Wednesday, December 13, 2023

A Visit with Kelly Weimer, Part I


On December 2 my husband and I had the great privilege of visiting with Kelly Korber Weimer and seeing her famous collection.  Ever since I'd first caught glimpses of this magnificent assembly (on FB, through zooms and elsewhere), I had privately yearned to see it in person.  That seemed impossible, despite the fact that she lived less than 3 hours away and in the same state.

Yet everything had come together.  That day the weather was decent (always a consideration).  My navigator husband wanted to get out of the house and go far away, but not have to worry about hunters.  Unspoken but real, we had finally reached the stage of being able to trust small numbers of friends indoors not to infect us, (so this is a covid emergence story).  On top of it all, I had the best excuse:  I had a horse to deliver.  And so it was settled.

In the basement of an ordinary-looking house is one of the wonders of the model horse world.  Kelly kindly let me blaze away.  My aim from the start was not so much documenting every beast, (which I felt was an impossibility), but to grasp their overall arrangement and layout.  How did the rooms (if they were rooms), fit into one another?   I wanted to keep their general outline in mind, which might help keep me from getting totally drunk and lost.  This was a skill I'd gained at BreyerFest over many years.

But there was a lot to get drunk on.  Be warned:  these 2 posts have a total of 64 pictures.

Starting in the basement, there were a couple of normal rooms, including this photography stage area.

The entrance to the mysteries is to the right of this.  Turning a corner, one sees a pair of doorways, and through them shelves can be seen going on to the end.  Left doorway:


And right.  The right hallway is intercepted by a cross corridor that leads to a side chamber, a space opening off the right side of a hall running parallel to the main hallway.  Even that corridor is lined with horses.

Here's a view straight into the side chamber, a place with some furnace ducts.  This room held miscellanea on 3 sides:  horses that were not Breyers, one of a kinds, overflows and extras (i.e. new molds) or those who did not fit into the general order.  That order, I realized, was congas.  The horses are arranged by mold.  Pretty much every shot was a conga shot.

I will be showing this chamber and another, far more formal, upstairs room in a second post.  For now, just going down those hallways was enough and more than enough for sensory overload.  I confess that no logical order was used while shooting.  I just grabbed!  (Any order you see here came along afterwards, a product of post-processing.)  

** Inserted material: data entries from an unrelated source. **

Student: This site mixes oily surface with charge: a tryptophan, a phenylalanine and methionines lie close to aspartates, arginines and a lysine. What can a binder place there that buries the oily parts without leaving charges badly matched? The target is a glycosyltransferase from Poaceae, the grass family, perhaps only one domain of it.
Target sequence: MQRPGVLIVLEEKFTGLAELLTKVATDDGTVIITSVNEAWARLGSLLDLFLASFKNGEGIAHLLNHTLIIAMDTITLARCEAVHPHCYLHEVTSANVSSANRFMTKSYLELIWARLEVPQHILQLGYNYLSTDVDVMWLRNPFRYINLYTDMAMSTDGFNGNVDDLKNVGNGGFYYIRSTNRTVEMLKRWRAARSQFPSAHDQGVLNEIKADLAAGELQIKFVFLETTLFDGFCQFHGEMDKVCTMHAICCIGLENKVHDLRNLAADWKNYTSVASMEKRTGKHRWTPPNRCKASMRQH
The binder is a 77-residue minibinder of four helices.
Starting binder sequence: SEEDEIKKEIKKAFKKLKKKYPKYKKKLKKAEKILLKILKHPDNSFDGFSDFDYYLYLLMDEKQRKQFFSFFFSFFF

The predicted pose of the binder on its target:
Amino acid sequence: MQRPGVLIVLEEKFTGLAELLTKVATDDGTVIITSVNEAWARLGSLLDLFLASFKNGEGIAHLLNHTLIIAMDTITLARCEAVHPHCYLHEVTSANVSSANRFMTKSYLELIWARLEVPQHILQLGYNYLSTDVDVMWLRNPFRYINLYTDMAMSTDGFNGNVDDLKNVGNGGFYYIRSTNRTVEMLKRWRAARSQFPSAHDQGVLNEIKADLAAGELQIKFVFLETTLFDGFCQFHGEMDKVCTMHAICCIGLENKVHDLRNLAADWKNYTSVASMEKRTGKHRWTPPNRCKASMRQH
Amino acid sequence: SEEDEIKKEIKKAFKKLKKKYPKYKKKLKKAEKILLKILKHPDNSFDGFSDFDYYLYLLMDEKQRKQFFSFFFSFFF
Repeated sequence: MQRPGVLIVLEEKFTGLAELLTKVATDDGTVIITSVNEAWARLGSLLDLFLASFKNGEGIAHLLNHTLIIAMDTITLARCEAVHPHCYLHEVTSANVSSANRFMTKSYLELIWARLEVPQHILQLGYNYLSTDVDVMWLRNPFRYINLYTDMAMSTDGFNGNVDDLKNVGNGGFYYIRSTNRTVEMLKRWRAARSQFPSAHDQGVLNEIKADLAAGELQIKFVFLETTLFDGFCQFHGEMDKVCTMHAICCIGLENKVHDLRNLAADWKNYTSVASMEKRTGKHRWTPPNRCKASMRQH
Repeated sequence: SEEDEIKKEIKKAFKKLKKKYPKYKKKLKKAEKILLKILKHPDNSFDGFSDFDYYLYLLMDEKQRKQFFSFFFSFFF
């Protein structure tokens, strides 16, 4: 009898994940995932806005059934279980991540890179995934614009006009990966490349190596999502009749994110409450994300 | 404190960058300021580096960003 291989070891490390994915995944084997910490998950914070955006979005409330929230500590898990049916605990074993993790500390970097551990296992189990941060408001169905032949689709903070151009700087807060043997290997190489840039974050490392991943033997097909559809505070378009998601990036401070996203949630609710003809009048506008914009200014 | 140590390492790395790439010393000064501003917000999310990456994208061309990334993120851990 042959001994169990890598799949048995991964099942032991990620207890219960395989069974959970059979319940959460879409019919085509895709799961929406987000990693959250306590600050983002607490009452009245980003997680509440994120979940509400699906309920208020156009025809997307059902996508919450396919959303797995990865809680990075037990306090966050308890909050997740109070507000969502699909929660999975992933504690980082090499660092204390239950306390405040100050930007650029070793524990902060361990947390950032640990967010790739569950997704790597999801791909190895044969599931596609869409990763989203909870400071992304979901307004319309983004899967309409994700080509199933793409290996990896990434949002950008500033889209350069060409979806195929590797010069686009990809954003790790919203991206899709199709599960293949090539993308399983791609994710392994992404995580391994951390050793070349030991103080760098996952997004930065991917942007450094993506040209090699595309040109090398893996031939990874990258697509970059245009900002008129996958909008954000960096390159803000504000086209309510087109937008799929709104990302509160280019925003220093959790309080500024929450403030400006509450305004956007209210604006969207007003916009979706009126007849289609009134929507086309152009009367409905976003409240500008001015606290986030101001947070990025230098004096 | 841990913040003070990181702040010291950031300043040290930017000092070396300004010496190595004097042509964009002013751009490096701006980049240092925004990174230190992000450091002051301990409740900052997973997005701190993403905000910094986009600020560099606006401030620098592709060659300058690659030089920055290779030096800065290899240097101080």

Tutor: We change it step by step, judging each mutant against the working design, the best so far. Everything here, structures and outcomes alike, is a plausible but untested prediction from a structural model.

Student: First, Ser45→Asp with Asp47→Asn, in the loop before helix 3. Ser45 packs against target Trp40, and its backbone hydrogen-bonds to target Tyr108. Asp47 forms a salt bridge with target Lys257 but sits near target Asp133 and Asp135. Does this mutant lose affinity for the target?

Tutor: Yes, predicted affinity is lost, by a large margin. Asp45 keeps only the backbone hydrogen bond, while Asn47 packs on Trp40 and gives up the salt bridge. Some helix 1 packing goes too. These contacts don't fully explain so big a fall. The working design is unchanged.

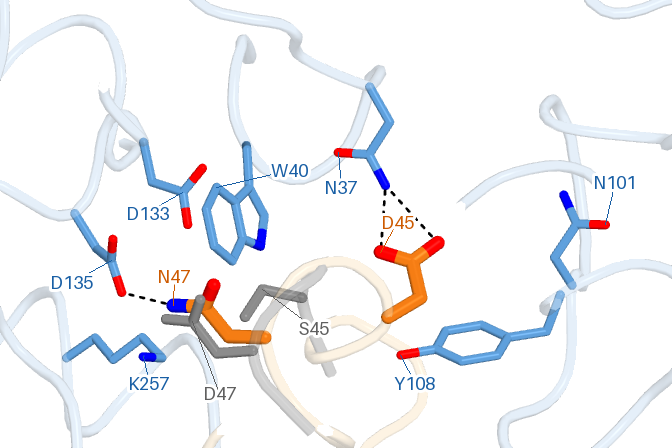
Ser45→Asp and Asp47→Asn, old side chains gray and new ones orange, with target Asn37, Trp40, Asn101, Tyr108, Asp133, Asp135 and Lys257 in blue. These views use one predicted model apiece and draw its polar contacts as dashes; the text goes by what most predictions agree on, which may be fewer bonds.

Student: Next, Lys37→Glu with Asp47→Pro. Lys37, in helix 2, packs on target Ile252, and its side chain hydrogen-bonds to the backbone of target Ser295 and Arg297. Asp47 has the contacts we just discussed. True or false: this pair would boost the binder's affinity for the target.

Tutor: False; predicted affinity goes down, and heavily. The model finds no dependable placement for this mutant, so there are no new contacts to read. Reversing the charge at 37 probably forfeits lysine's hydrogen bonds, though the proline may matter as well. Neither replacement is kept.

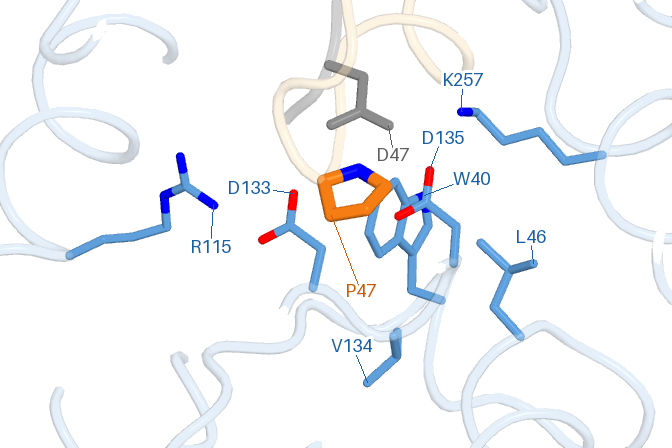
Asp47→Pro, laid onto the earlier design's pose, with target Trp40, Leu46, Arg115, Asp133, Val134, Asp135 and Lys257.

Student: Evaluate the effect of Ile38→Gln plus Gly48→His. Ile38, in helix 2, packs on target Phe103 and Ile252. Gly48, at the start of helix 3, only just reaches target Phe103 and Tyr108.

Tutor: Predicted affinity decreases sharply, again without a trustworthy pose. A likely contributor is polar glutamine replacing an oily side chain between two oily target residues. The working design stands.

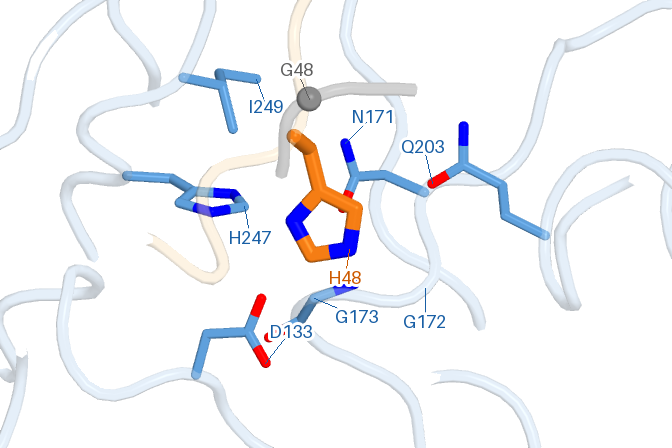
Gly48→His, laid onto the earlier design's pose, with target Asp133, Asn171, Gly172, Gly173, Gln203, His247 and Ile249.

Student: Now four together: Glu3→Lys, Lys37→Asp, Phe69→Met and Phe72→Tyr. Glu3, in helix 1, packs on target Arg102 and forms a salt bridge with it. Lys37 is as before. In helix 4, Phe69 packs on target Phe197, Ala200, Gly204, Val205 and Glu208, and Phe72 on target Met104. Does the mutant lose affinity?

Right off the bat, at lower right through the left doorway, I found my current desired horse, a white foal.  Kelly wouldn't part with it, imagine that!

Then my progress became a sort of amazed swinging right and left, and just went on and on.  On the right:

On the left:

 The aisle or hallway that led to the side chamber resulted in some shelves being corner units.  I thought this very clever.  See the Emersonii above (10th photo) - they are below the Vermeers here.


Naturally, shorter horses took places on shorter shelves.  High on the right:  Shetland Ponies.

 Further on down this same lengthy aisle, the process repeated itself.  What? only one Alborozo?

(Above) The blue Lonesome Glory is a repaint.  (Below) Ahah, here is the mother of the foal I wanted, standing with others of her shape (Corazon, or Celeste:  Andalusian Mare).

Clearly a collection as large as this one has been years, decades, in the making.  I never did get a head count but it must be in the thousands.  For contrast, my own collection, over nearly the same span of time, tops out at about four hundred, not counting SMs.

Deeper and deeper into the mysterious depths.  The chestnut PAS on the end is by Kathy Maestas, and was found in an antique shop.


The zebras were on a cross corridor corner. 

At last, at the ends of the earth, I saw the back wall.   These two shots give the atmosphere of the place pretty well.

With a wide brim hat, a long tail and a camera around my neck, I had to be careful how I turned around.  At first I kept muttering, "I didn't know it would be this small."  I meant the space they all were in -- I felt they deserved a great deal of room.   Memories from the Patagonia Museum of the Horse in AZ n the 1970s, and, further back, winding through the tourist alleys of Nogales, Mexico, were in my brain.  This was before I realized there was an entire room on the first floor with a lot more horses.

And when I did, the first thing I said was, "So that's where the other Alborozos are!"  She laughed out loud.